Tolkien’s Silmarillion is a masterpiece. Not because of how well it is written, how coherent the story, or how illustrious its characters. It is a work of genius because Tolkien actually took the time, thought, and care to craft 5,000 years of backstory to his main works, The Hobbit and The Lord of the Rings.
5,000 years! Can you even imagine? That’s about as long as we’ve been recording our actual history as humans. Tolkien drew maps, family trees, even invented his own languages to give everything an original name yet one with a meaning we can comprehend.
Of course, like any human work, The Silmarillion is far from perfect. Compiled from endless of his father’s notes by Tolkien’s son Christopher, the book had to be whipped into shape. And of course, when you cover 5,000 years of history in 365 pages, not every character gets a full three-act treatment. Many have since been fleshed out in movies, TV shows, and fan fiction, starting from little more than the few sentences Tolkien originally dedicated to them.

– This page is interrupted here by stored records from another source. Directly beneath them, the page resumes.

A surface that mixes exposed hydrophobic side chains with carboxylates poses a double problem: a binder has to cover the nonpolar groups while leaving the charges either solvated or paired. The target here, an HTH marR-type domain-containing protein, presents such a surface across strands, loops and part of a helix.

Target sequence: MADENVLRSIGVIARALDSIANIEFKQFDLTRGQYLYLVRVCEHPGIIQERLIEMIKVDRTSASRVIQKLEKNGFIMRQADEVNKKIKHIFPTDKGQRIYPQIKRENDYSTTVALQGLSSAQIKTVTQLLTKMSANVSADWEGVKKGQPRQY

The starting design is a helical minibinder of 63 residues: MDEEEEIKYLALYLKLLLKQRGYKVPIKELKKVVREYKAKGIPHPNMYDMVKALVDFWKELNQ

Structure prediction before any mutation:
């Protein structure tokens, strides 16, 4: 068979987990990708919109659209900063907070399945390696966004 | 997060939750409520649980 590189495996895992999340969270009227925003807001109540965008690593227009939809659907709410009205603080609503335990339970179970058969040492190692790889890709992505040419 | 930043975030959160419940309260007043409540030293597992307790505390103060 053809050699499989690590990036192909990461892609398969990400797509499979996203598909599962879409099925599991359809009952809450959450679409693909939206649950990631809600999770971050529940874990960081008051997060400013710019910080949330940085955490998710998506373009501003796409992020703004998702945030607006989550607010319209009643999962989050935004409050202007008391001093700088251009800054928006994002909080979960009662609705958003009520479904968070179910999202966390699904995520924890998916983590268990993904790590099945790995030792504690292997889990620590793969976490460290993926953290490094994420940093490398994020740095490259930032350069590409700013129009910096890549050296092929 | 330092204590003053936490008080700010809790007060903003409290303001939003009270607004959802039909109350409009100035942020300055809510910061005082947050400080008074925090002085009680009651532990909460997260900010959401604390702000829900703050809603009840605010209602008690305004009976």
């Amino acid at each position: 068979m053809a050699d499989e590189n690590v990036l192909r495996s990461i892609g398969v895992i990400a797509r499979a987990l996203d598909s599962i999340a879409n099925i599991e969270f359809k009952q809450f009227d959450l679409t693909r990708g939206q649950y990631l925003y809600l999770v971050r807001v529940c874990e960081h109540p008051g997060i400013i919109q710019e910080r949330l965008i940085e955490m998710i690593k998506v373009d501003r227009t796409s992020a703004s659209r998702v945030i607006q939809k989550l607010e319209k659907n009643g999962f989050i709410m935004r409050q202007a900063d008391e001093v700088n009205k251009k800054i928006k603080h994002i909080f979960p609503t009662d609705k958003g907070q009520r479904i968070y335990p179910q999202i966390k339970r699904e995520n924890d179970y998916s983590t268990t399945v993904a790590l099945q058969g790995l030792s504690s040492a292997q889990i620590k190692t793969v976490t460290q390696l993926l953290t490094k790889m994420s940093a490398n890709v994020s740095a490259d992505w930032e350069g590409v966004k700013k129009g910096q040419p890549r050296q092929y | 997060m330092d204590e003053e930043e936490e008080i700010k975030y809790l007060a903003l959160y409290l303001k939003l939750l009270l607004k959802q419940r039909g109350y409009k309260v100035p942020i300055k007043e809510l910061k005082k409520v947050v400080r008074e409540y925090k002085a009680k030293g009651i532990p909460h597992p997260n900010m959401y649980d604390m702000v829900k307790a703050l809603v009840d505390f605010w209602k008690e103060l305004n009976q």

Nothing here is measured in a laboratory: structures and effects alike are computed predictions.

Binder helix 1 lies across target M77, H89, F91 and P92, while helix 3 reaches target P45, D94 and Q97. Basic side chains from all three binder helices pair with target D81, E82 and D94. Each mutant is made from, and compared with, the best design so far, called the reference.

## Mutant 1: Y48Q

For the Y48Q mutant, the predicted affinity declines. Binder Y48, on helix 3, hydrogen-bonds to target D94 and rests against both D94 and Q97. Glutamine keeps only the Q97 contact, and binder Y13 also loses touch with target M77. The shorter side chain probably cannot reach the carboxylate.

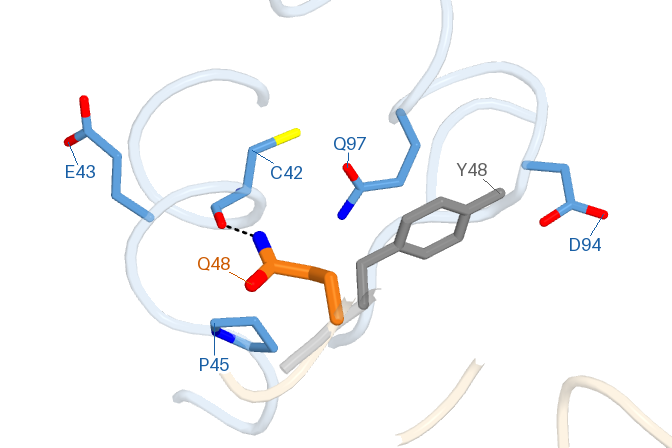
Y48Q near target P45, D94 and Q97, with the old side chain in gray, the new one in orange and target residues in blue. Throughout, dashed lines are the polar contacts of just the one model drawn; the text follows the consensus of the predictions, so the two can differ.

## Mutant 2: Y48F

But the fact that he devised not just a creation myth but an entire, five-millennia chronology for his work isn’t a fun piece of trivia. It’s a large part of the reason why what happens in the few years covered in his subsequent books resonates with millions of people around the world to this day.
When someone in The Lord of the Rings talks about the island kingdom of Númenor, the Balrogs of Morgoth, the first Dark Lord, or lembas, which is extra-nourishing Elven bread, all of those things mean something, and you can feel that meaning. You can look up each of those words and characters, and you’ll find more lore behind them—and regardless of whether you do so or not, the story itself hits different with all the weight of its backstory behind it.
Life is not just what we see. It’s also the invisible energy we put into what ultimately didn’t remain for the senses to witness. The backstory is the story—make sure you tend to it wherever you wish to tell a lasting tale.